Your assignment. Print the entries verbatim, leaving out the images they contain.

Input records below:

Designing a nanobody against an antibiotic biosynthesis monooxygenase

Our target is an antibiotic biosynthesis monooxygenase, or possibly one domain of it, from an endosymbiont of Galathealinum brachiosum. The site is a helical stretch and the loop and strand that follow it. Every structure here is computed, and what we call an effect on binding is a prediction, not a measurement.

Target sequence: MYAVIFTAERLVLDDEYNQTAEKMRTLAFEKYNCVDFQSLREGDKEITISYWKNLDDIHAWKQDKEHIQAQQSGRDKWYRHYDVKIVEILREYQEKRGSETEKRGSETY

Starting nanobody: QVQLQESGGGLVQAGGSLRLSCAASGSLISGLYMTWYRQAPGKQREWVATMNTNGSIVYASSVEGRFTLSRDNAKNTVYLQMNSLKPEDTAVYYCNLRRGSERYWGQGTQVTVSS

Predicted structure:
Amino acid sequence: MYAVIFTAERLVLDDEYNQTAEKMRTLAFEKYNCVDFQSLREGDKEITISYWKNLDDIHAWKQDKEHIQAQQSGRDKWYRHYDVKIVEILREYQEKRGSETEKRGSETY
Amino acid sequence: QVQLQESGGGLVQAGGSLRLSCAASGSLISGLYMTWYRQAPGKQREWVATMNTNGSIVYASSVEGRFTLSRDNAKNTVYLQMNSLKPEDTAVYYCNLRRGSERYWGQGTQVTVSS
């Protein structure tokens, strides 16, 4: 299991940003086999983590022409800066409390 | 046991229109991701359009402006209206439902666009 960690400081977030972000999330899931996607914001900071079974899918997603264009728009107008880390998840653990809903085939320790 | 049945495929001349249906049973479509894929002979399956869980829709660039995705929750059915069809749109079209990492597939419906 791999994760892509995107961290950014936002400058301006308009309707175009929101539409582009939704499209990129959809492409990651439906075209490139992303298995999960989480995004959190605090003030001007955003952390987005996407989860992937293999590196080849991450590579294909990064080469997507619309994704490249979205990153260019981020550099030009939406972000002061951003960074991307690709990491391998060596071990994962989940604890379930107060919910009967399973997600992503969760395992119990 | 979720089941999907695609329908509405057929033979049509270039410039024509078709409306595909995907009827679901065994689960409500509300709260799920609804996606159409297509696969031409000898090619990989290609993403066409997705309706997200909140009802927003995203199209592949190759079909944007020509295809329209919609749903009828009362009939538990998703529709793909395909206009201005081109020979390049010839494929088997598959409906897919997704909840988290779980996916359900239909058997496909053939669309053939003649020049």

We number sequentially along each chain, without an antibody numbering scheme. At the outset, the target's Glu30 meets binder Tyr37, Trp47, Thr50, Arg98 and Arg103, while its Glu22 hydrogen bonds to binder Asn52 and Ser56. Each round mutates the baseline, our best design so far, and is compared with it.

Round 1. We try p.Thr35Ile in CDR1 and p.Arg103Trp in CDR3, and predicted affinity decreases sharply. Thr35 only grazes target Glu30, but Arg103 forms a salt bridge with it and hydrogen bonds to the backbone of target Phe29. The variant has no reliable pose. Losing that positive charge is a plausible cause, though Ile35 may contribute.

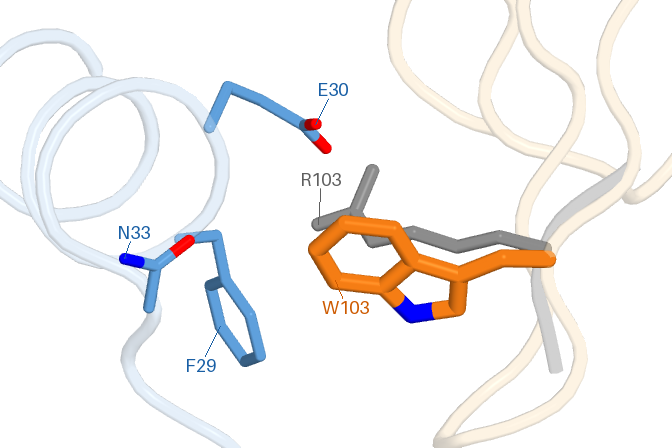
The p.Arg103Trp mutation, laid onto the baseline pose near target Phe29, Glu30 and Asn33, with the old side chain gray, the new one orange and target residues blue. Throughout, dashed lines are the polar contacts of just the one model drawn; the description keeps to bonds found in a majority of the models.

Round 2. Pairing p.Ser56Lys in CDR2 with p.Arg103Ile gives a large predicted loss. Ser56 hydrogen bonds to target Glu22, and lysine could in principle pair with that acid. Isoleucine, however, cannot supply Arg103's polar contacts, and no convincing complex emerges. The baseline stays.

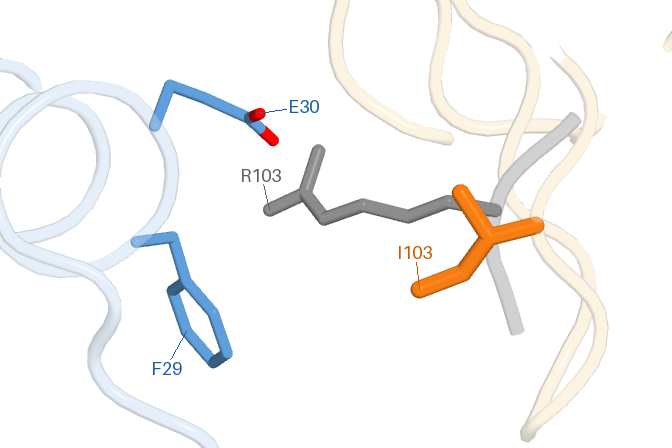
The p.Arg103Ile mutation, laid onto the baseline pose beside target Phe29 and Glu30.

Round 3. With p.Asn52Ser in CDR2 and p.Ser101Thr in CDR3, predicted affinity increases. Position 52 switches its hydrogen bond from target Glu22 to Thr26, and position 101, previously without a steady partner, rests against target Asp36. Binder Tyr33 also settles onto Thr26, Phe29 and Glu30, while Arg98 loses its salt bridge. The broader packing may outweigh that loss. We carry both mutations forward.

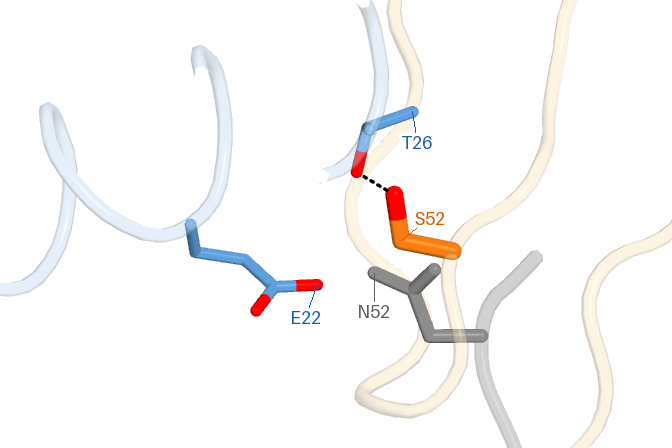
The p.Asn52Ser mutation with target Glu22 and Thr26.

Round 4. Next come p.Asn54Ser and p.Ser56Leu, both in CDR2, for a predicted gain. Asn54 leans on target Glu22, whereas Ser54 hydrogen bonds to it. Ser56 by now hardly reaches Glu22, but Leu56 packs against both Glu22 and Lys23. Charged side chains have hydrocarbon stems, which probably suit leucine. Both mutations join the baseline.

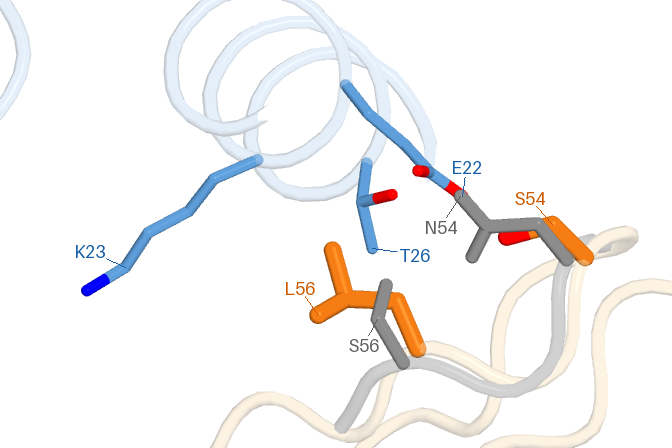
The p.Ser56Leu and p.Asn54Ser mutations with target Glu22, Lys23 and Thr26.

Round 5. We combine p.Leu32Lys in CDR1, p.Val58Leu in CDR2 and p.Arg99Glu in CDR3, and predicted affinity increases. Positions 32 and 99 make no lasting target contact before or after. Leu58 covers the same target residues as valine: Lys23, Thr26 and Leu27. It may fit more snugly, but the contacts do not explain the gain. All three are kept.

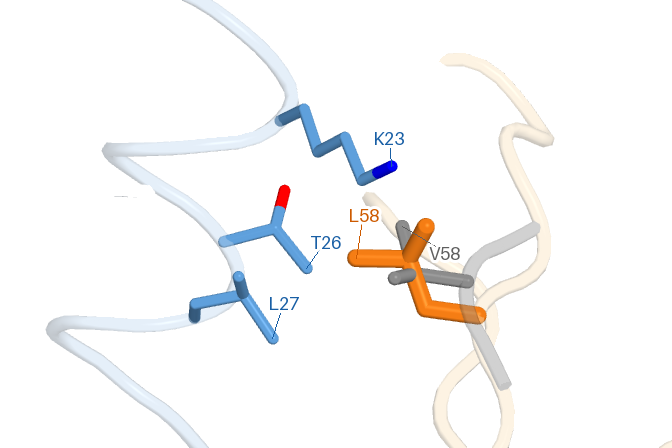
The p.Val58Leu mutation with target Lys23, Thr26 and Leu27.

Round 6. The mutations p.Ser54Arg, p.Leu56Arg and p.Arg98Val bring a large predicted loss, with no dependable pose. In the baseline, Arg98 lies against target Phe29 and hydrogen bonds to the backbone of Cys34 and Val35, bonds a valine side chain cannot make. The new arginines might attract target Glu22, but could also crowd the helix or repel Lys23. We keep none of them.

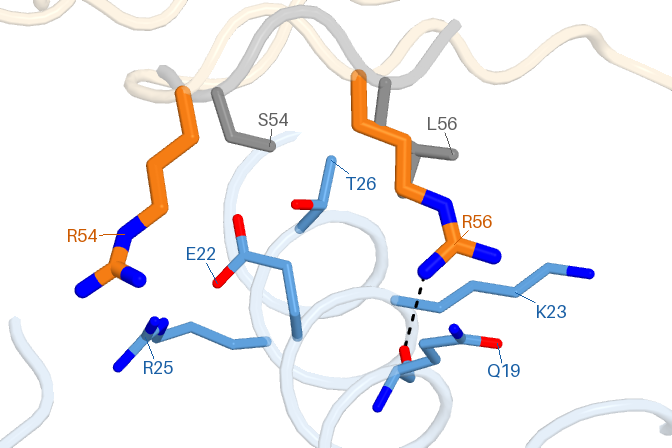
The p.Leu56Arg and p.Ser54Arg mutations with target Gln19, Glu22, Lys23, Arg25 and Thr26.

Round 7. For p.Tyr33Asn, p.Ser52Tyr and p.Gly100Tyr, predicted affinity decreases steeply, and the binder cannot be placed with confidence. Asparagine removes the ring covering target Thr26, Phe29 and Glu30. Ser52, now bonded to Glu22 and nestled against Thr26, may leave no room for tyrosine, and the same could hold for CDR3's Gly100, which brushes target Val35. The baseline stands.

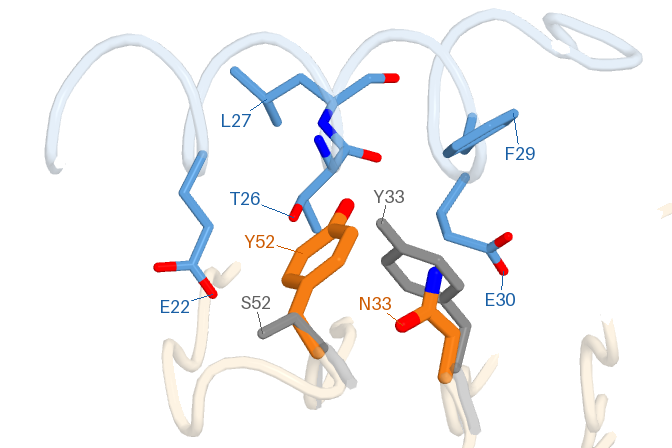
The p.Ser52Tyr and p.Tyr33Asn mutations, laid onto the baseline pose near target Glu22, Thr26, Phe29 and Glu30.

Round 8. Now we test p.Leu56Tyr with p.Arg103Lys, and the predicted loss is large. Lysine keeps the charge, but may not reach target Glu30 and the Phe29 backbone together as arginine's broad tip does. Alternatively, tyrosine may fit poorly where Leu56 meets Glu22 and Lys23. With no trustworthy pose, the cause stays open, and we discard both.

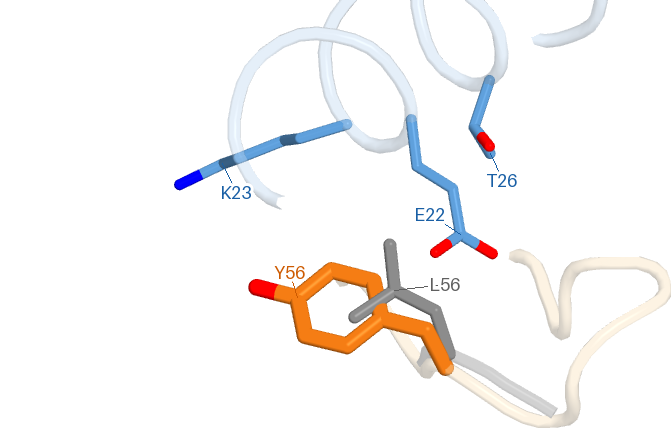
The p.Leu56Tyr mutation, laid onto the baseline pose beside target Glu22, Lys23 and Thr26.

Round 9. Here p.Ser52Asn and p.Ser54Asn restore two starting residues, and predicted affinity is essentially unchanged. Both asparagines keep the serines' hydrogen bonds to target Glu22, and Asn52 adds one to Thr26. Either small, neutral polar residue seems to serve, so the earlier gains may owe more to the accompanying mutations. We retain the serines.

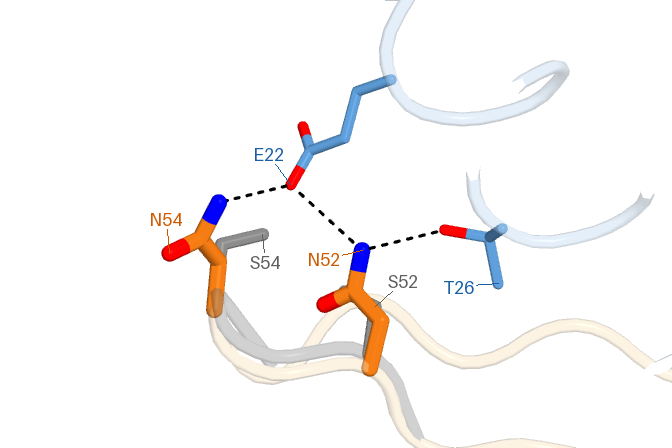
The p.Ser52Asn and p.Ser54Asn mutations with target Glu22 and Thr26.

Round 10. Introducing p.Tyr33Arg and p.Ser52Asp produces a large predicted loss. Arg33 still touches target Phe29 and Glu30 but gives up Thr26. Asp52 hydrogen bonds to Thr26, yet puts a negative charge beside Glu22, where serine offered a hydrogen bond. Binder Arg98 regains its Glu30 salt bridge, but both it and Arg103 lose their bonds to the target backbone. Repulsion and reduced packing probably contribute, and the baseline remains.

End of Input records.

Your solution.
Designing a nanobody against an antibiotic biosynthesis monooxygenase

Our target is an antibiotic biosynthesis monooxygenase, or possibly one domain of it, from an endosymbiont of Galathealinum brachiosum. The site is a helical stretch and the loop and strand that follow it. Every structure here is computed, and what we call an effect on binding is a prediction, not a measurement.

Target sequence: MYAVIFTAERLVLDDEYNQTAEKMRTLAFEKYNCVDFQSLREGDKEITISYWKNLDDIHAWKQDKEHIQAQQSGRDKWYRHYDVKIVEILREYQEKRGSETEKRGSETY

Starting nanobody: QVQLQESGGGLVQAGGSLRLSCAASGSLISGLYMTWYRQAPGKQREWVATMNTNGSIVYASSVEGRFTLSRDNAKNTVYLQMNSLKPEDTAVYYCNLRRGSERYWGQGTQVTVSS

Predicted structure:
Amino acid sequence: MYAVIFTAERLVLDDEYNQTAEKMRTLAFEKYNCVDFQSLREGDKEITISYWKNLDDIHAWKQDKEHIQAQQSGRDKWYRHYDVKIVEILREYQEKRGSETEKRGSETY
Amino acid sequence: QVQLQESGGGLVQAGGSLRLSCAASGSLISGLYMTWYRQAPGKQREWVATMNTNGSIVYASSVEGRFTLSRDNAKNTVYLQMNSLKPEDTAVYYCNLRRGSERYWGQGTQVTVSS
């Protein structure tokens, strides 16, 4: 299991940003086999983590022409800066409390 | 046991229109991701359009402006209206439902666009 960690400081977030972000999330899931996607914001900071079974899918997603264009728009107008880390998840653990809903085939320790 | 049945495929001349249906049973479509894929002979399956869980829709660039995705929750059915069809749109079209990492597939419906 791999994760892509995107961290950014936002400058301006308009309707175009929101539409582009939704499209990129959809492409990651439906075209490139992303298995999960989480995004959190605090003030001007955003952390987005996407989860992937293999590196080849991450590579294909990064080469997507619309994704490249979205990153260019981020550099030009939406972000002061951003960074991307690709990491391998060596071990994962989940604890379930107060919910009967399973997600992503969760395992119990 | 979720089941999907695609329908509405057929033979049509270039410039024509078709409306595909995907009827679901065994689960409500509300709260799920609804996606159409297509696969031409000898090619990989290609993403066409997705309706997200909140009802927003995203199209592949190759079909944007020509295809329209919609749903009828009362009939538990998703529709793909395909206009201005081109020979390049010839494929088997598959409906897919997704909840988290779980996916359900239909058997496909053939669309053939003649020049």

We number sequentially along each chain, without an antibody numbering scheme. At the outset, the target's Glu30 meets binder Tyr37, Trp47, Thr50, Arg98 and Arg103, while its Glu22 hydrogen bonds to binder Asn52 and Ser56. Each round mutates the baseline, our best design so far, and is compared with it.

Round 1. We try p.Thr35Ile in CDR1 and p.Arg103Trp in CDR3, and predicted affinity decreases sharply. Thr35 only grazes target Glu30, but Arg103 forms a salt bridge with it and hydrogen bonds to the backbone of target Phe29. The variant has no reliable pose. Losing that positive charge is a plausible cause, though Ile35 may contribute.

The p.Arg103Trp mutation, laid onto the baseline pose near target Phe29, Glu30 and Asn33, with the old side chain gray, the new one orange and target residues blue. Throughout, dashed lines are the polar contacts of just the one model drawn; the description keeps to bonds found in a majority of the models.

Round 2. Pairing p.Ser56Lys in CDR2 with p.Arg103Ile gives a large predicted loss. Ser56 hydrogen bonds to target Glu22, and lysine could in principle pair with that acid. Isoleucine, however, cannot supply Arg103's polar contacts, and no convincing complex emerges. The baseline stays.

The p.Arg103Ile mutation, laid onto the baseline pose beside target Phe29 and Glu30.

Round 3. With p.Asn52Ser in CDR2 and p.Ser101Thr in CDR3, predicted affinity increases. Position 52 switches its hydrogen bond from target Glu22 to Thr26, and position 101, previously without a steady partner, rests against target Asp36. Binder Tyr33 also settles onto Thr26, Phe29 and Glu30, while Arg98 loses its salt bridge. The broader packing may outweigh that loss. We carry both mutations forward.

The p.Asn52Ser mutation with target Glu22 and Thr26.

Round 4. Next come p.Asn54Ser and p.Ser56Leu, both in CDR2, for a predicted gain. Asn54 leans on target Glu22, whereas Ser54 hydrogen bonds to it. Ser56 by now hardly reaches Glu22, but Leu56 packs against both Glu22 and Lys23. Charged side chains have hydrocarbon stems, which probably suit leucine. Both mutations join the baseline.

The p.Ser56Leu and p.Asn54Ser mutations with target Glu22, Lys23 and Thr26.

Round 5. We combine p.Leu32Lys in CDR1, p.Val58Leu in CDR2 and p.Arg99Glu in CDR3, and predicted affinity increases. Positions 32 and 99 make no lasting target contact before or after. Leu58 covers the same target residues as valine: Lys23, Thr26 and Leu27. It may fit more snugly, but the contacts do not explain the gain. All three are kept.

The p.Val58Leu mutation with target Lys23, Thr26 and Leu27.

Round 6. The mutations p.Ser54Arg, p.Leu56Arg and p.Arg98Val bring a large predicted loss, with no dependable pose. In the baseline, Arg98 lies against target Phe29 and hydrogen bonds to the backbone of Cys34 and Val35, bonds a valine side chain cannot make. The new arginines might attract target Glu22, but could also crowd the helix or repel Lys23. We keep none of them.

The p.Leu56Arg and p.Ser54Arg mutations with target Gln19, Glu22, Lys23, Arg25 and Thr26.

Round 7. For p.Tyr33Asn, p.Ser52Tyr and p.Gly100Tyr, predicted affinity decreases steeply, and the binder cannot be placed with confidence. Asparagine removes the ring covering target Thr26, Phe29 and Glu30. Ser52, now bonded to Glu22 and nestled against Thr26, may leave no room for tyrosine, and the same could hold for CDR3's Gly100, which brushes target Val35. The baseline stands.

The p.Ser52Tyr and p.Tyr33Asn mutations, laid onto the baseline pose near target Glu22, Thr26, Phe29 and Glu30.

Round 8. Now we test p.Leu56Tyr with p.Arg103Lys, and the predicted loss is large. Lysine keeps the charge, but may not reach target Glu30 and the Phe29 backbone together as arginine's broad tip does. Alternatively, tyrosine may fit poorly where Leu56 meets Glu22 and Lys23. With no trustworthy pose, the cause stays open, and we discard both.

The p.Leu56Tyr mutation, laid onto the baseline pose beside target Glu22, Lys23 and Thr26.

Round 9. Here p.Ser52Asn and p.Ser54Asn restore two starting residues, and predicted affinity is essentially unchanged. Both asparagines keep the serines' hydrogen bonds to target Glu22, and Asn52 adds one to Thr26. Either small, neutral polar residue seems to serve, so the earlier gains may owe more to the accompanying mutations. We retain the serines.

The p.Ser52Asn and p.Ser54Asn mutations with target Glu22 and Thr26.

Round 10. Introducing p.Tyr33Arg and p.Ser52Asp produces a large predicted loss. Arg33 still touches target Phe29 and Glu30 but gives up Thr26. Asp52 hydrogen bonds to Thr26, yet puts a negative charge beside Glu22, where serine offered a hydrogen bond. Binder Arg98 regains its Glu30 salt bridge, but both it and Arg103 lose their bonds to the target backbone. Repulsion and reduced packing probably contribute, and the baseline remains.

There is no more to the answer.